86. The Government argued that the claim was unsubstantiated and excessive. In particular, they submitted that the applicant had failed to produce all the necessary documents in support of his claim and that the costs and expenses had not actually been incurred, because the amount claimed had not been paid by the applicant. They also submitted that the work carried out by the applicant’s representative did not correspond to the amount claimed.
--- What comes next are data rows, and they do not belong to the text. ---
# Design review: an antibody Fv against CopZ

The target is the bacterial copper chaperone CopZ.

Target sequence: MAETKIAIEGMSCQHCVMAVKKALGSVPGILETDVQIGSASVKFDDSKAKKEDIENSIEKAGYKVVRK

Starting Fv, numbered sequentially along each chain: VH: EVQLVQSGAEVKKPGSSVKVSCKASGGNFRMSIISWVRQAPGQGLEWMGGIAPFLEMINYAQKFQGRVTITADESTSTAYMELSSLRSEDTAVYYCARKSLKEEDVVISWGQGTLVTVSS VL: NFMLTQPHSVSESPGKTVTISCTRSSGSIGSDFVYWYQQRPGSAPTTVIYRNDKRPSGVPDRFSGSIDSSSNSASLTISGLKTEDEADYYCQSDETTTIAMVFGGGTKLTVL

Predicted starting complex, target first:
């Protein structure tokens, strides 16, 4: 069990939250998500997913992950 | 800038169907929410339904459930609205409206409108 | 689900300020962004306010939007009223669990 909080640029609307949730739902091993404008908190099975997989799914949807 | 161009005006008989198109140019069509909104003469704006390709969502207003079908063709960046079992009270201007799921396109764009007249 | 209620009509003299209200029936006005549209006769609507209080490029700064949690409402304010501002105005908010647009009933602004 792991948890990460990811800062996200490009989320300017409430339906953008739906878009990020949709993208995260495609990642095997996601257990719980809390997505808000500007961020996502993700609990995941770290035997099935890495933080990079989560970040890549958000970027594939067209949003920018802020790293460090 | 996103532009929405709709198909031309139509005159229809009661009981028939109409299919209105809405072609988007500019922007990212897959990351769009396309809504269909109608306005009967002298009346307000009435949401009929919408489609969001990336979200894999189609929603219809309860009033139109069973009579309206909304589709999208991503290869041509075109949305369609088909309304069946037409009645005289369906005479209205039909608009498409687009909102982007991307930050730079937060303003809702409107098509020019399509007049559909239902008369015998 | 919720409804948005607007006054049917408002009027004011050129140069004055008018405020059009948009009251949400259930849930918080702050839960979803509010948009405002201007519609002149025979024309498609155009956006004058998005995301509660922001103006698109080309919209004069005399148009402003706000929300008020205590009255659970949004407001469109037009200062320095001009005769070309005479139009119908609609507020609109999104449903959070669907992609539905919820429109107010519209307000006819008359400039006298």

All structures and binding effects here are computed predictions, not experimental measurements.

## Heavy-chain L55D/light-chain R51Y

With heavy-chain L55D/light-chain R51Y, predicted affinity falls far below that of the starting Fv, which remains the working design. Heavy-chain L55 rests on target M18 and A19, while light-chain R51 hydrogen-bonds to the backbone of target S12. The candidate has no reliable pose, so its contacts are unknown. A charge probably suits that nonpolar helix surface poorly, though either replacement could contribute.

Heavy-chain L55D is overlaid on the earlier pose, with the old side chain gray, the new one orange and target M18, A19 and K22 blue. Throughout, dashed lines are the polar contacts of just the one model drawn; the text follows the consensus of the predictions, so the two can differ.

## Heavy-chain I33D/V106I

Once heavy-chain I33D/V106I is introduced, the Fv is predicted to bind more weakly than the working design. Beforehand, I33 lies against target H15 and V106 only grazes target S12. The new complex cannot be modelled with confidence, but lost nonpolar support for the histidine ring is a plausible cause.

87. The Court notes at the outset that, although the applicant has not yet actually paid the legal fees, he is required to pay them pursuant to a contractual obligation. Accordingly, in so far as the lawyer is entitled to seek payment of his fees under the contract, the applicant may claim reimbursement of those fees (see Pirali Orujov v. Azerbaijan, no. 8460/07, § 74, 3 February 2011; Rizvanov v. Azerbaijan, no. 31805/06, § 89, 17 April 2012; Malik Babayev v. Azerbaijan, no. 30500/11, § 97, 1 June 2017; Merabishvili v. Georgia [GC], no. 72508/13, §§ 371-72, 28 November 2017; and Ahmadov v. Azerbaijan, no. 32538/10, § 62, 30 January 2020). According to the Court’s case-law, an applicant is entitled to the reimbursement of costs and expenses only in so far as it has been shown that these have been actually and necessarily incurred and are reasonable as to quantum. However, having regard to the amount of legal work necessary in the present case, the Court considers that the amount claimed in respect of legal fees is excessive and should be awarded only in part. In these circumstances, having regard to the documents in its possession and the above criteria, the Court considers it reasonable to award the sum of EUR 2,500, covering costs under all heads, to be paid directly into the bank account of his representative.
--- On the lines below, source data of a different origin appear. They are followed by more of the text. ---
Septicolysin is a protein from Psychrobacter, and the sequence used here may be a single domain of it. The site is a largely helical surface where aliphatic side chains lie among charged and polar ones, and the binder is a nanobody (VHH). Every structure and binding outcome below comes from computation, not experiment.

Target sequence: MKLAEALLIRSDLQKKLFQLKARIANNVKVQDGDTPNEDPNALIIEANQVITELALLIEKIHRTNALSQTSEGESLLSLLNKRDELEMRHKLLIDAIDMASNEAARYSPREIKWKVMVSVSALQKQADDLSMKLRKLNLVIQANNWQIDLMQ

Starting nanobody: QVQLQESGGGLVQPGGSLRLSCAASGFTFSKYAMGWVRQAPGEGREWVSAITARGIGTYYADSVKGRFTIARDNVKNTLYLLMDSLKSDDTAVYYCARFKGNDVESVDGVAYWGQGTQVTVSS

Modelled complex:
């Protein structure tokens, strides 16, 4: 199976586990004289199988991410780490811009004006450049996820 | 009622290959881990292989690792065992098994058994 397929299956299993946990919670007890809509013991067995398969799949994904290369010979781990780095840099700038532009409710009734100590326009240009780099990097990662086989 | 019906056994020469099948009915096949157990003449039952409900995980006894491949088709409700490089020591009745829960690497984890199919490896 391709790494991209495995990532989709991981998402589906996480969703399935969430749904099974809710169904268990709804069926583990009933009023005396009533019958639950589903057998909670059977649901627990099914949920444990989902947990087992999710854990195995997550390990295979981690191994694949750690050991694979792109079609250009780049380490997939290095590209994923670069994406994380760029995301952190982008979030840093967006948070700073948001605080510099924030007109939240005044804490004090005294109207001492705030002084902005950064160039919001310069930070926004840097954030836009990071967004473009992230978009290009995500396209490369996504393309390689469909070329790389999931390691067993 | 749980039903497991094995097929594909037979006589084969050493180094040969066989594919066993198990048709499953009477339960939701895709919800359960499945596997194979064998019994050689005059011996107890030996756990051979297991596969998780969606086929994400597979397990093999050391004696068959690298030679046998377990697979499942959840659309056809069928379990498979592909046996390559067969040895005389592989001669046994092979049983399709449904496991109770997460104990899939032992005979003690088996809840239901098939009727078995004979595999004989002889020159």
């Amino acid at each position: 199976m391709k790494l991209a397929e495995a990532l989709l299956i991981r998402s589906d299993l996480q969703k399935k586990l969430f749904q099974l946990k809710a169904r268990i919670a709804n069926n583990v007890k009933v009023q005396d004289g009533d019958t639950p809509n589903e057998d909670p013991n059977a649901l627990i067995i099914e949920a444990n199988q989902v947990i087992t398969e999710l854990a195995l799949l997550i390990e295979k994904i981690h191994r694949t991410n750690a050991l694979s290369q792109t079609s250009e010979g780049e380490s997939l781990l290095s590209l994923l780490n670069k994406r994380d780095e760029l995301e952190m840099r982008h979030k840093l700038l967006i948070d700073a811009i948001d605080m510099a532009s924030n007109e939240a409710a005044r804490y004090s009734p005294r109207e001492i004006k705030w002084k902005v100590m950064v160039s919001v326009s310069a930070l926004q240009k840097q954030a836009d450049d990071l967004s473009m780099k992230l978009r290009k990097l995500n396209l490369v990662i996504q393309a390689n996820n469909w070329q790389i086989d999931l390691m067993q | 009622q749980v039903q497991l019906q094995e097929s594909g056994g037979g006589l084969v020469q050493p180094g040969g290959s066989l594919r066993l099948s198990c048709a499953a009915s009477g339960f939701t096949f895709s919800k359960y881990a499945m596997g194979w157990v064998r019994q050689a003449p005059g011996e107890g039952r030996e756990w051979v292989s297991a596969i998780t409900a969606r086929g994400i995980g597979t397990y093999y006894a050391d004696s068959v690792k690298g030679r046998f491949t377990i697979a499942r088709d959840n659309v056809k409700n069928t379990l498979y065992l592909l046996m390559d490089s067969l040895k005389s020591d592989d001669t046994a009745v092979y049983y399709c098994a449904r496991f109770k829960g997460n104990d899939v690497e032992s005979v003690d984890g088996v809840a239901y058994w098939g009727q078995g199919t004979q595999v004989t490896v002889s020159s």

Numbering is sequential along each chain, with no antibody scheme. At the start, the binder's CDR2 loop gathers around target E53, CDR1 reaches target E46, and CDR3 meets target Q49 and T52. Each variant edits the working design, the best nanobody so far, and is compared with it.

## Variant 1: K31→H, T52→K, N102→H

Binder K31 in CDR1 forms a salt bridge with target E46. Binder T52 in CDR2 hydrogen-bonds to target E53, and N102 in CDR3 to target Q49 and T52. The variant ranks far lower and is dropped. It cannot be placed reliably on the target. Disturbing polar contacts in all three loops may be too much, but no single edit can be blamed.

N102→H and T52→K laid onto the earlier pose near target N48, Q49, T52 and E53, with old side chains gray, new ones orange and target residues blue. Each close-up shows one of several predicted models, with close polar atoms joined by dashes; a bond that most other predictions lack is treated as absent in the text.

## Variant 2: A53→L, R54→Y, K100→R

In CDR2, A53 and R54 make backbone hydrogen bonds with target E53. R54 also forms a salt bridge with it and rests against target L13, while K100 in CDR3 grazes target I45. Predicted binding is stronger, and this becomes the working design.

FOR THESE REASONS, THE COURT, UNANIMOUSLY,

1. Decides, to join the applications;

2. Declares, the complaints under Article 3 (confinement in a metal cage), Article 5 § 3 (alleged lack of justification for the pre-trial detention) and Article 9 (alleged violation of the right to freedom of religion) of the Convention admissible and the complaint under Article 6 § 2 (alleged violation of the right to the presumption of innocence) of the Convention inadmissible;

3. Holds, that there has been a violation of Article 3 of the Convention;

4. Holds, that there has been a violation of Article 5 § 3 of the Convention;

5. Holds, that there has been a violation of Article 9 of the Convention;

6. Holds, that there is no need to examine separately the admissibility and merits of the complaint under Article 5 § 4 of the Convention;

7. Holds,

(a) that the respondent State is to pay the applicant, within three months from the date on which the judgment becomes final in accordance with Article 44 § 2 of the Convention, the following amounts, to be converted into the currency of the respondent State at the rate applicable at the date of settlement:

(i) EUR 6,000 (six thousand euros), plus any tax that may be chargeable, in respect of non-pecuniary damage;

(ii) EUR 2,500 (two thousand five hundred euros), plus any tax that may be chargeable to the applicant, in respect of costs and expenses, to be paid directly into the bank account of the applicant’s representative;

(b) that from the expiry of the above-mentioned three months until settlement simple interest shall be payable on the above amounts at a rate equal to the marginal lending rate of the European Central Bank during the default period plus three percentage points;

8. Dismisses, the remainder of the applicant’s claim for just satisfaction.

Done in English, and notified in writing on 1 February 2024, pursuant to Rule 77 §§ 2 and 3 of the Rules of Court.